**Task to complete**
Which lines in the material below contain the word "among"? Copy each of them.

**Data extract**
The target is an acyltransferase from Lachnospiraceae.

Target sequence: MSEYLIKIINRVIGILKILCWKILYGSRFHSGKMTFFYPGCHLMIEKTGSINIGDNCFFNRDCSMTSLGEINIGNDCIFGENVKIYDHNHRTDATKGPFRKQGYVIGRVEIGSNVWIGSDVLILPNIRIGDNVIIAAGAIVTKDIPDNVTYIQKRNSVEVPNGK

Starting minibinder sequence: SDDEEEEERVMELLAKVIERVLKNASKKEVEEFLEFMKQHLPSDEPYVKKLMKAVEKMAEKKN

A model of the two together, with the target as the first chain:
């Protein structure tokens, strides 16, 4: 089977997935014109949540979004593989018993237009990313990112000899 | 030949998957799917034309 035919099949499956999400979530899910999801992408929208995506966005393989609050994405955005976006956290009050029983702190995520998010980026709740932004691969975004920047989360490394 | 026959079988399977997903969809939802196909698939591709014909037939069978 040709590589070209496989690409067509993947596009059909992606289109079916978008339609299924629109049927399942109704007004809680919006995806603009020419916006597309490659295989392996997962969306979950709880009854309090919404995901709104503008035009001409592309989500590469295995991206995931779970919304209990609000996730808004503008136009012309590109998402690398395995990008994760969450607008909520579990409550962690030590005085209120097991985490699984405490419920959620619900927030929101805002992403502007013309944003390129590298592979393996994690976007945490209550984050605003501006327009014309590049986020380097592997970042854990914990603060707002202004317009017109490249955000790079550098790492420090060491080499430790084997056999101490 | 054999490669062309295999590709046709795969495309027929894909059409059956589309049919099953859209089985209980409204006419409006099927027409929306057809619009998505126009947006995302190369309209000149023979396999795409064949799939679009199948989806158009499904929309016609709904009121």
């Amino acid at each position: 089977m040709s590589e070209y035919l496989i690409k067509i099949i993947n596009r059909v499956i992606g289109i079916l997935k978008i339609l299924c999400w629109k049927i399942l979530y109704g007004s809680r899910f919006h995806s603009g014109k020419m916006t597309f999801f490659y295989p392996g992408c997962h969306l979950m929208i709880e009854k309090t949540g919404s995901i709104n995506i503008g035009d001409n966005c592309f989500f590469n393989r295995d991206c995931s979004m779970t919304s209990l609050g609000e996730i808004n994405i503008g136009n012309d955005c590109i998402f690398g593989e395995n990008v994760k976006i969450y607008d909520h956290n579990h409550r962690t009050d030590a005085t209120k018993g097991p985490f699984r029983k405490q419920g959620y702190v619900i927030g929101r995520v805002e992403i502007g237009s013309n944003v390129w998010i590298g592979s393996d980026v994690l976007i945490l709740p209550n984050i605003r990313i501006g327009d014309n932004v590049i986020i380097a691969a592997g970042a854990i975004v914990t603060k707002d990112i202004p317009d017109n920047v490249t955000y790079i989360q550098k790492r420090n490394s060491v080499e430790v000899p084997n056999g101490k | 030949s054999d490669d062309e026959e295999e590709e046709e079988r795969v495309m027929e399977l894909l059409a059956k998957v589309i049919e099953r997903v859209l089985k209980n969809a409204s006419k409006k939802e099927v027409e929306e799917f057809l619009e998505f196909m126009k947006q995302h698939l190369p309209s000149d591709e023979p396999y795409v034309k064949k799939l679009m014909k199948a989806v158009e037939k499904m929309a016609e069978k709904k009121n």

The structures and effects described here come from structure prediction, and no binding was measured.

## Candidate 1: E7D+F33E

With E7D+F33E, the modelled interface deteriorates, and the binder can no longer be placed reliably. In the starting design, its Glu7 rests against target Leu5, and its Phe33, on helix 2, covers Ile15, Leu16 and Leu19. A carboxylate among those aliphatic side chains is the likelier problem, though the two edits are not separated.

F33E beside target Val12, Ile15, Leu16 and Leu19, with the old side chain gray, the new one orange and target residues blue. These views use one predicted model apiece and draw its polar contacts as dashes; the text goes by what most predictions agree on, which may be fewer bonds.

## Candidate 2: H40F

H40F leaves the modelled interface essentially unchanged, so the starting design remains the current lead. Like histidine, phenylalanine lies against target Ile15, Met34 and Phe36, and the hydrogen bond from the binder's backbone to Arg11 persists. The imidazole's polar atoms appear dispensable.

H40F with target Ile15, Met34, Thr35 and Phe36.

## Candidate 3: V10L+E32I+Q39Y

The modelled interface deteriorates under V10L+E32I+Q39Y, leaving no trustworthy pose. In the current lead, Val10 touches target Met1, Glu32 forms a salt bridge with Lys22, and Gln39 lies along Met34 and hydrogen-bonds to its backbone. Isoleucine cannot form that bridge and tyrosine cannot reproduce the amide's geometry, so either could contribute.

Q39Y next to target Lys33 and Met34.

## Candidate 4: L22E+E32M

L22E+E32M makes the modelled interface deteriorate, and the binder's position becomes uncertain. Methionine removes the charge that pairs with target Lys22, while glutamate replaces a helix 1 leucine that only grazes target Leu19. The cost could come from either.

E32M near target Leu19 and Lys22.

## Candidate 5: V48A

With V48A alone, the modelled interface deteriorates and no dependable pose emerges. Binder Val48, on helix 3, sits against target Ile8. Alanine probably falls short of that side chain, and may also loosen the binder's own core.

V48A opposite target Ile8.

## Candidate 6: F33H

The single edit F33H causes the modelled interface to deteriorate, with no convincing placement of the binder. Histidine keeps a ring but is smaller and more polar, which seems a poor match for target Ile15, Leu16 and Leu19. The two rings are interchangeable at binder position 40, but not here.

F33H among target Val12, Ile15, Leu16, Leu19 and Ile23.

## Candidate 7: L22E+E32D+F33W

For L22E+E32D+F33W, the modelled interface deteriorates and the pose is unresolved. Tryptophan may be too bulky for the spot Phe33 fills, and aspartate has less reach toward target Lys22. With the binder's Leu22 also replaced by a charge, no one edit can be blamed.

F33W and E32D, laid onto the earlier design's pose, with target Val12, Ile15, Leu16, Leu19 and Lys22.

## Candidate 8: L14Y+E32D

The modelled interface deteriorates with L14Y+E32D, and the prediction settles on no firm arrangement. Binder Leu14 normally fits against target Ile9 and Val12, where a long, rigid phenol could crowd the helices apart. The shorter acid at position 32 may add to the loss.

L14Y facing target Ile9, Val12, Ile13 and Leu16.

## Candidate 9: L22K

**Answer for the task**
With E7D+F33E, the modelled interface deteriorates, and the binder can no longer be placed reliably. In the starting design, its Glu7 rests against target Leu5, and its Phe33, on helix 2, covers Ile15, Leu16 and Leu19. A carboxylate among those aliphatic side chains is the likelier problem, though the two edits are not separated.
F33H among target Val12, Ile15, Leu16, Leu19 and Ile23.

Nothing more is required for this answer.